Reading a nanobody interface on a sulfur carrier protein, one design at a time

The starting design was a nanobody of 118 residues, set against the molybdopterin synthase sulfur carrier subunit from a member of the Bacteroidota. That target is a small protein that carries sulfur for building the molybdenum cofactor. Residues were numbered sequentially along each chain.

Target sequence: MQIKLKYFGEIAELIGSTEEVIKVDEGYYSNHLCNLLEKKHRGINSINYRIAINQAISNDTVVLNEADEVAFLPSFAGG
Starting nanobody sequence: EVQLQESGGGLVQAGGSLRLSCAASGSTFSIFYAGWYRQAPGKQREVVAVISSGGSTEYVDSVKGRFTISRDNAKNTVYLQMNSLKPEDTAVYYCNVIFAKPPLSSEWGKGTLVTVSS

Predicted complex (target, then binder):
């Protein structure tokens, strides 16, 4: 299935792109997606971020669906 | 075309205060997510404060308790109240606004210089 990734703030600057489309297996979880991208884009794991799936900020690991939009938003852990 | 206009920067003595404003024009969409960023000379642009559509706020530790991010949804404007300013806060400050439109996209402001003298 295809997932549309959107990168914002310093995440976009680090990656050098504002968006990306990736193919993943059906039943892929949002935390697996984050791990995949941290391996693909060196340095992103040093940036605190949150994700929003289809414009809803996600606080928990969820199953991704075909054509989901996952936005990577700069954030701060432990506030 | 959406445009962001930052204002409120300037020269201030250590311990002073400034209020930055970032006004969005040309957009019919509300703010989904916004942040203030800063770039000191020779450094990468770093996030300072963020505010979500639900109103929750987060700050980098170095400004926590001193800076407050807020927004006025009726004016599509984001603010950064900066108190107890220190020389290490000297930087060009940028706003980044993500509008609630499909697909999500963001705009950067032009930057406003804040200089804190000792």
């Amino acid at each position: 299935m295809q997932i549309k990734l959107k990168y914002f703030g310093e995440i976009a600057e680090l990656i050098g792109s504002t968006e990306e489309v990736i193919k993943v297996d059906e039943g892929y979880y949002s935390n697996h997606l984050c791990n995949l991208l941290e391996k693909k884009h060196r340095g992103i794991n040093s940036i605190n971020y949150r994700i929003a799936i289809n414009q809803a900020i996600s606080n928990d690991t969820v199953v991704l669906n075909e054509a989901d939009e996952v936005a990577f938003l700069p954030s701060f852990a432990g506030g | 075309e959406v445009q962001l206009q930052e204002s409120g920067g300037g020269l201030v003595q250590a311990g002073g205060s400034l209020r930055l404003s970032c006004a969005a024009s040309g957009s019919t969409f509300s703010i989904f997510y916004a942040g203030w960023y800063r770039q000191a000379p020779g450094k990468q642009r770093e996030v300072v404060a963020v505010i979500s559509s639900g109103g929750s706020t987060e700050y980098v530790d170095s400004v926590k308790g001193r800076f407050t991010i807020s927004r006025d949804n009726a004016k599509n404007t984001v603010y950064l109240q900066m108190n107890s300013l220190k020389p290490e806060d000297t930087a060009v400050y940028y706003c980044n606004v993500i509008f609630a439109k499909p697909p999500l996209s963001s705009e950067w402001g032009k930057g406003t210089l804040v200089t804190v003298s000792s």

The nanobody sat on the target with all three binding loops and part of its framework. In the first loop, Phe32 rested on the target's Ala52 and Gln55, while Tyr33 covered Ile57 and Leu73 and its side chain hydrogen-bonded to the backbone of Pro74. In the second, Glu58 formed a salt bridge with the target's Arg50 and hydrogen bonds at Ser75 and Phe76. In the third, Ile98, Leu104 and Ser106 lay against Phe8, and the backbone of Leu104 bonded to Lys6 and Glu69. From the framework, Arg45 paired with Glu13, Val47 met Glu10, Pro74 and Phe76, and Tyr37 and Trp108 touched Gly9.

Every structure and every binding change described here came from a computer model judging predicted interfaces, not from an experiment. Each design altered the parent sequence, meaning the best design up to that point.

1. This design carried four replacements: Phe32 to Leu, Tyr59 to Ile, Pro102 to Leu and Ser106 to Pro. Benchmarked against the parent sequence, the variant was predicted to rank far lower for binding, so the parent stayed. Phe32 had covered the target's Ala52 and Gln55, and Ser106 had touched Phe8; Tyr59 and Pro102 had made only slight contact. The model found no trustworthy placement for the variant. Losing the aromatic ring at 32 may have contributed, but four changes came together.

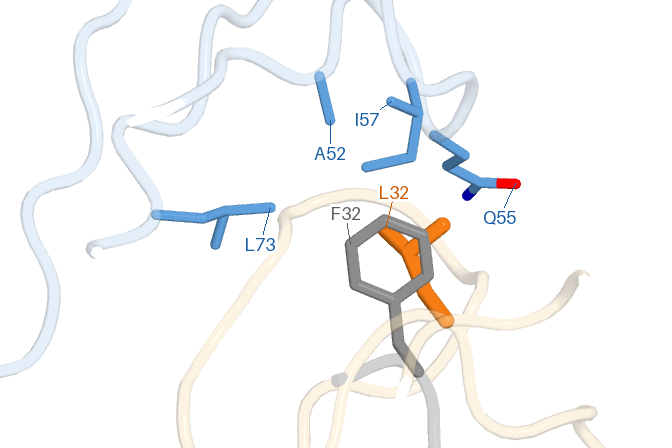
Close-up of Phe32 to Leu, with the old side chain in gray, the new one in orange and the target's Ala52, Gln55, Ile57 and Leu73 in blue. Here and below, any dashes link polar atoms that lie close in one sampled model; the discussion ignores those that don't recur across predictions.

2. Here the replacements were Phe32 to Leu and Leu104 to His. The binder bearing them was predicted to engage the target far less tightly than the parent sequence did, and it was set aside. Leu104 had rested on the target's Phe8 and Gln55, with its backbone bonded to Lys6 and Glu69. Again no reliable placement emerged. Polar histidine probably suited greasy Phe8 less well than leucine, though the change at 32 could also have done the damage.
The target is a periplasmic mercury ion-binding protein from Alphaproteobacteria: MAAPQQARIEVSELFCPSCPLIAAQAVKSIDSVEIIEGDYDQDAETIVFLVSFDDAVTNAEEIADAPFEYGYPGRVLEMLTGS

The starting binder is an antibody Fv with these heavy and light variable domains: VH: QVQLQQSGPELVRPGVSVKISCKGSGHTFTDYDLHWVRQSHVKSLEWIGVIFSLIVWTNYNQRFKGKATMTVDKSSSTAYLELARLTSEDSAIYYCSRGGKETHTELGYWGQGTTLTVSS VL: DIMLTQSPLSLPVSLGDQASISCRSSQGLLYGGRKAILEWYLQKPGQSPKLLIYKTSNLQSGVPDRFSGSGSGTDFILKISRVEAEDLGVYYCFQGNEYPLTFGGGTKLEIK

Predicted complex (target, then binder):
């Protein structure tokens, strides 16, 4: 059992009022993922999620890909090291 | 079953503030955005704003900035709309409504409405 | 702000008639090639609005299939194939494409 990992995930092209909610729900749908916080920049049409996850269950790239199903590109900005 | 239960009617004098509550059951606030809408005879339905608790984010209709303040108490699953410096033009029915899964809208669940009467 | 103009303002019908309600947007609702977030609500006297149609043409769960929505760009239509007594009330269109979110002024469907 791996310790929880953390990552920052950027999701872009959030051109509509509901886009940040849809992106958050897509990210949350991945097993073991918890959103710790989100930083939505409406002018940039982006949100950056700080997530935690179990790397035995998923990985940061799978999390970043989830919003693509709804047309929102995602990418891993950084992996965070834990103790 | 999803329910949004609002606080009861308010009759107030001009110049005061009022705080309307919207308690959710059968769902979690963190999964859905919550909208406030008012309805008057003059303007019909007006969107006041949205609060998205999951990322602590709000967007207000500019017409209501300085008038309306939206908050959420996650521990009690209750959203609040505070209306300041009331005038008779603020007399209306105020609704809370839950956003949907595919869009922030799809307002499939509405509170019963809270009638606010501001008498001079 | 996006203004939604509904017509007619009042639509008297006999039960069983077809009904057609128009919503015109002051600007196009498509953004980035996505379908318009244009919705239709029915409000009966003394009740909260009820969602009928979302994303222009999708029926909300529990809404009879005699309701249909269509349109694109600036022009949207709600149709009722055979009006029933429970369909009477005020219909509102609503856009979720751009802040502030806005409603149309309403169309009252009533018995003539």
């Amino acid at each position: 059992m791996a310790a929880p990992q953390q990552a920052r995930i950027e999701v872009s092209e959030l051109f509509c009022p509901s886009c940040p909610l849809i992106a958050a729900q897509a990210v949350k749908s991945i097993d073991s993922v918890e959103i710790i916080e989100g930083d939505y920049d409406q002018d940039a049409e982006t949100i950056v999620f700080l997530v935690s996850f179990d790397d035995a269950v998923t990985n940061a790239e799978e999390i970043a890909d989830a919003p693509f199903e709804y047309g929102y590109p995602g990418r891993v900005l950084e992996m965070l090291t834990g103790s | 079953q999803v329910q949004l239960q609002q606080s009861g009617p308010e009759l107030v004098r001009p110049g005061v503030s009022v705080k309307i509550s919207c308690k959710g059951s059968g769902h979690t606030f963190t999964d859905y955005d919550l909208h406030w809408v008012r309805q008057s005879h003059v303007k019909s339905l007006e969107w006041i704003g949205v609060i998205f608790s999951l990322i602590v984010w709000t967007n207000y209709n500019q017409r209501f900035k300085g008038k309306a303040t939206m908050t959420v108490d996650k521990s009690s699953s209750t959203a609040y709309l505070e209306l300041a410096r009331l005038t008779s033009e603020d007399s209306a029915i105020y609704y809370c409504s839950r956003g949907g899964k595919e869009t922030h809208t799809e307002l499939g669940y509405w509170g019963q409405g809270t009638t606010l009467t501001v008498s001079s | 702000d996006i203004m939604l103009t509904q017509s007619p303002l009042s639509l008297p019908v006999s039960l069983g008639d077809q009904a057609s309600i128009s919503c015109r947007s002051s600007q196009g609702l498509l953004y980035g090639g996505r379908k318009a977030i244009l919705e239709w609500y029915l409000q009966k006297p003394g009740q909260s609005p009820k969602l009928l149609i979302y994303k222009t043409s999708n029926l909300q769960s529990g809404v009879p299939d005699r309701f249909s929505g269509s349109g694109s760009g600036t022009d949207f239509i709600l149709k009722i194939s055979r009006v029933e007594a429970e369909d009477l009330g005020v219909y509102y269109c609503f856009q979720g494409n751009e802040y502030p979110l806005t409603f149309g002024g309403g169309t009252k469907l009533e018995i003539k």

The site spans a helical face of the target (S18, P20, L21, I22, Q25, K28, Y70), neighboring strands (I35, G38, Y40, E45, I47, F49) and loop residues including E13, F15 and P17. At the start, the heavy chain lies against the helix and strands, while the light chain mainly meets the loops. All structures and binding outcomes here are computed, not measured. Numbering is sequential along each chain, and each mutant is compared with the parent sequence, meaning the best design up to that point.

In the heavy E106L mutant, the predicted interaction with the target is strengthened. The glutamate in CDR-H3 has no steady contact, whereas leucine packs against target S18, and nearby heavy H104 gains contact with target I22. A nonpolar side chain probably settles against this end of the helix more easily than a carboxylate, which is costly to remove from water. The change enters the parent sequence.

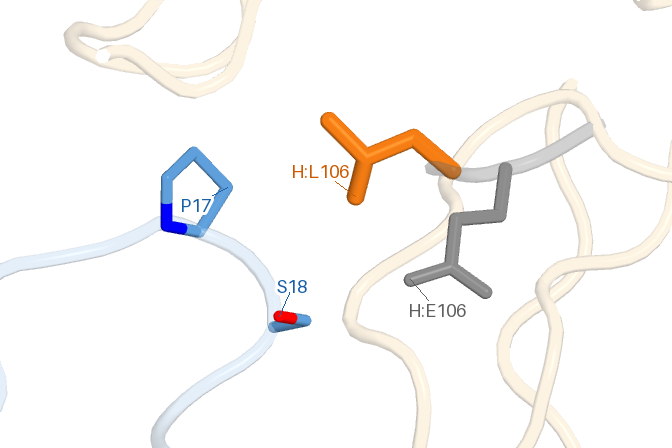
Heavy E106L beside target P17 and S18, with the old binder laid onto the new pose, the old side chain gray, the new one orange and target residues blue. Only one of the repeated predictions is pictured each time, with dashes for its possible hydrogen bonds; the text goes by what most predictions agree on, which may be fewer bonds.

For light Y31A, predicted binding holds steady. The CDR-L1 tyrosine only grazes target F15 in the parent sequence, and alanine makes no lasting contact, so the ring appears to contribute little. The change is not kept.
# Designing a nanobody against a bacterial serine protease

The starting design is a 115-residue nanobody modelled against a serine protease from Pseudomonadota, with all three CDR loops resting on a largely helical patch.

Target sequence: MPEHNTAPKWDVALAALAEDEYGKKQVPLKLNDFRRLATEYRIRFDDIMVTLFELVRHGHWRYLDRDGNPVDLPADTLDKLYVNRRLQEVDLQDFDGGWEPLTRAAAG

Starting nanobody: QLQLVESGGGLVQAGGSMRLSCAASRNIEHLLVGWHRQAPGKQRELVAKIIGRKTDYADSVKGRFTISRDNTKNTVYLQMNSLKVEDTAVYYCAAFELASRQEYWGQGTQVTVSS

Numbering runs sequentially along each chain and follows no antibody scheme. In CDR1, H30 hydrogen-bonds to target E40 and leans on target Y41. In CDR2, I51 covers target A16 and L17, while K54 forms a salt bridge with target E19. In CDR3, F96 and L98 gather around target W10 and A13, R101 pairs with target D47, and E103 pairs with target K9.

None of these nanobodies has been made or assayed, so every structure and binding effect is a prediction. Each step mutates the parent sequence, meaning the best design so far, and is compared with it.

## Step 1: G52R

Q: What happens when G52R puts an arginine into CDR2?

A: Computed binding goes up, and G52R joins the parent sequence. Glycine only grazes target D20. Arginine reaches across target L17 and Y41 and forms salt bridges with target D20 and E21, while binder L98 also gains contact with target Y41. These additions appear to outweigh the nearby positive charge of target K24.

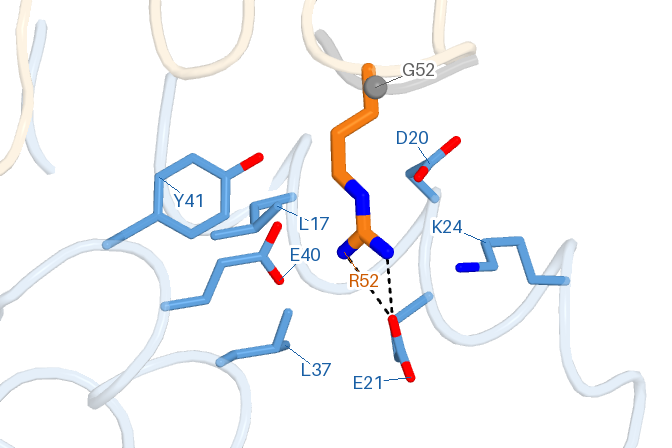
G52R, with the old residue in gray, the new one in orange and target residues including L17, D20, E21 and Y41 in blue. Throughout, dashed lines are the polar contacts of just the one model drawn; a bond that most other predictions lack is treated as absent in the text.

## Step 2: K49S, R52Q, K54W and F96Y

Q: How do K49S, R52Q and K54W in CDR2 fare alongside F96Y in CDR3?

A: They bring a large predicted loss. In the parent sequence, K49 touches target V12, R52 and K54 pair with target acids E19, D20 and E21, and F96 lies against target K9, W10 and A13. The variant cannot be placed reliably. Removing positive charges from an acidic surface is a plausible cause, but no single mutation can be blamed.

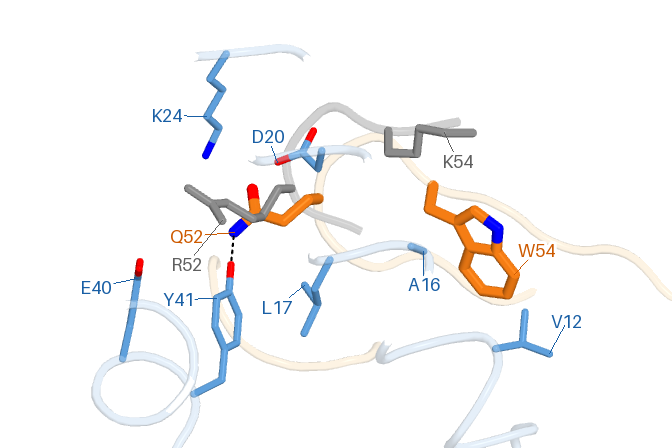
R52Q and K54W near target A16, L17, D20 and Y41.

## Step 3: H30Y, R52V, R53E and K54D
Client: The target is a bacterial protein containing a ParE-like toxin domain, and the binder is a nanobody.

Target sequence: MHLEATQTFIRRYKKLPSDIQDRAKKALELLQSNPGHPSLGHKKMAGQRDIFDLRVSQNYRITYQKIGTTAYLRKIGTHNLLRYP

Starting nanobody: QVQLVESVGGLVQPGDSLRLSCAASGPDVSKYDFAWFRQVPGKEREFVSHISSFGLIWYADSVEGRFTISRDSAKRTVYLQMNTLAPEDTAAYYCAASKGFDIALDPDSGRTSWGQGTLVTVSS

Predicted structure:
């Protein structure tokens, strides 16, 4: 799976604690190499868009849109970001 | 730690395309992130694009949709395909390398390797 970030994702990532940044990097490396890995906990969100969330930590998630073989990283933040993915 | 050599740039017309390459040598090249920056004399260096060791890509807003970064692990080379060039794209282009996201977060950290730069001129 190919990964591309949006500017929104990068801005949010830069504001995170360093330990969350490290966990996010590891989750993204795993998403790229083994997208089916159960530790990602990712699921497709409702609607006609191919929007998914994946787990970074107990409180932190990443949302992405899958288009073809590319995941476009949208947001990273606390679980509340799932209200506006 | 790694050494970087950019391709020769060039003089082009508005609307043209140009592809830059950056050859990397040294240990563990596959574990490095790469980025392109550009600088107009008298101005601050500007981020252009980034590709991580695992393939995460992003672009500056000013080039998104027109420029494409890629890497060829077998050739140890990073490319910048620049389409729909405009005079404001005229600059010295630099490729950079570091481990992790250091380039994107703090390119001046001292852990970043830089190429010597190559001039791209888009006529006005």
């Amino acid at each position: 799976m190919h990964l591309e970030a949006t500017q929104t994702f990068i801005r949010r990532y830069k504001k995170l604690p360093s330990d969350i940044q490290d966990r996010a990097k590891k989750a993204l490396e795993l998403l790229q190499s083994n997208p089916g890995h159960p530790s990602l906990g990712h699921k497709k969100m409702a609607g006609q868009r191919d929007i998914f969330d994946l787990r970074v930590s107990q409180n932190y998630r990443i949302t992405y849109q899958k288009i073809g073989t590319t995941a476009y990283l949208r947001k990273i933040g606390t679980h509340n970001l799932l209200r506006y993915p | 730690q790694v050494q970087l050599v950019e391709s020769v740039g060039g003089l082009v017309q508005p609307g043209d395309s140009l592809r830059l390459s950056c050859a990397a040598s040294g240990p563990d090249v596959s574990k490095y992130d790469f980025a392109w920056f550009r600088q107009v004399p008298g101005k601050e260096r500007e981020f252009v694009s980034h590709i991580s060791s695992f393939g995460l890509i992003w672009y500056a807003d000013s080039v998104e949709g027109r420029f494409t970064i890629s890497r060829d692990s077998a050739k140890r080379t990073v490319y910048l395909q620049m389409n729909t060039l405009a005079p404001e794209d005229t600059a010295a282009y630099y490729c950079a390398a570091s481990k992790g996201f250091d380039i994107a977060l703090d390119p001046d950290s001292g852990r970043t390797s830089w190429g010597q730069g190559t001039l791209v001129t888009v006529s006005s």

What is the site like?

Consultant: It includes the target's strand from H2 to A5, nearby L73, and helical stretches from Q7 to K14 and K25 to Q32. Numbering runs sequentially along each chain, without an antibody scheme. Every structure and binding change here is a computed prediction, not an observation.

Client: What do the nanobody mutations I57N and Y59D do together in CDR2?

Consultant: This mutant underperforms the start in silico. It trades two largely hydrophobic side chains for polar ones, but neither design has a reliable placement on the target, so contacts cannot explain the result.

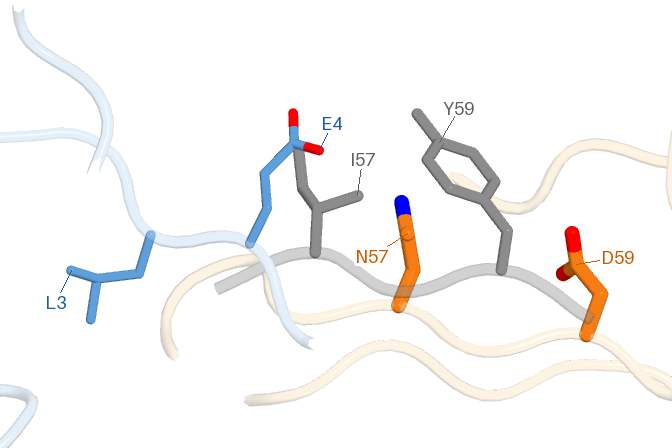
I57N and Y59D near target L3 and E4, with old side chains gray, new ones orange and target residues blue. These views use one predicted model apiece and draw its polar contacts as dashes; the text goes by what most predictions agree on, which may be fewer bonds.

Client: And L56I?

|---|

Return, word for word, every line from the line with "I57N and Y59D near" to the final line of the data.

I57N and Y59D near target L3 and E4, with old side chains gray, new ones orange and target residues blue. These views use one predicted model apiece and draw its polar contacts as dashes; the text goes by what most predictions agree on, which may be fewer bonds.

Client: And L56I?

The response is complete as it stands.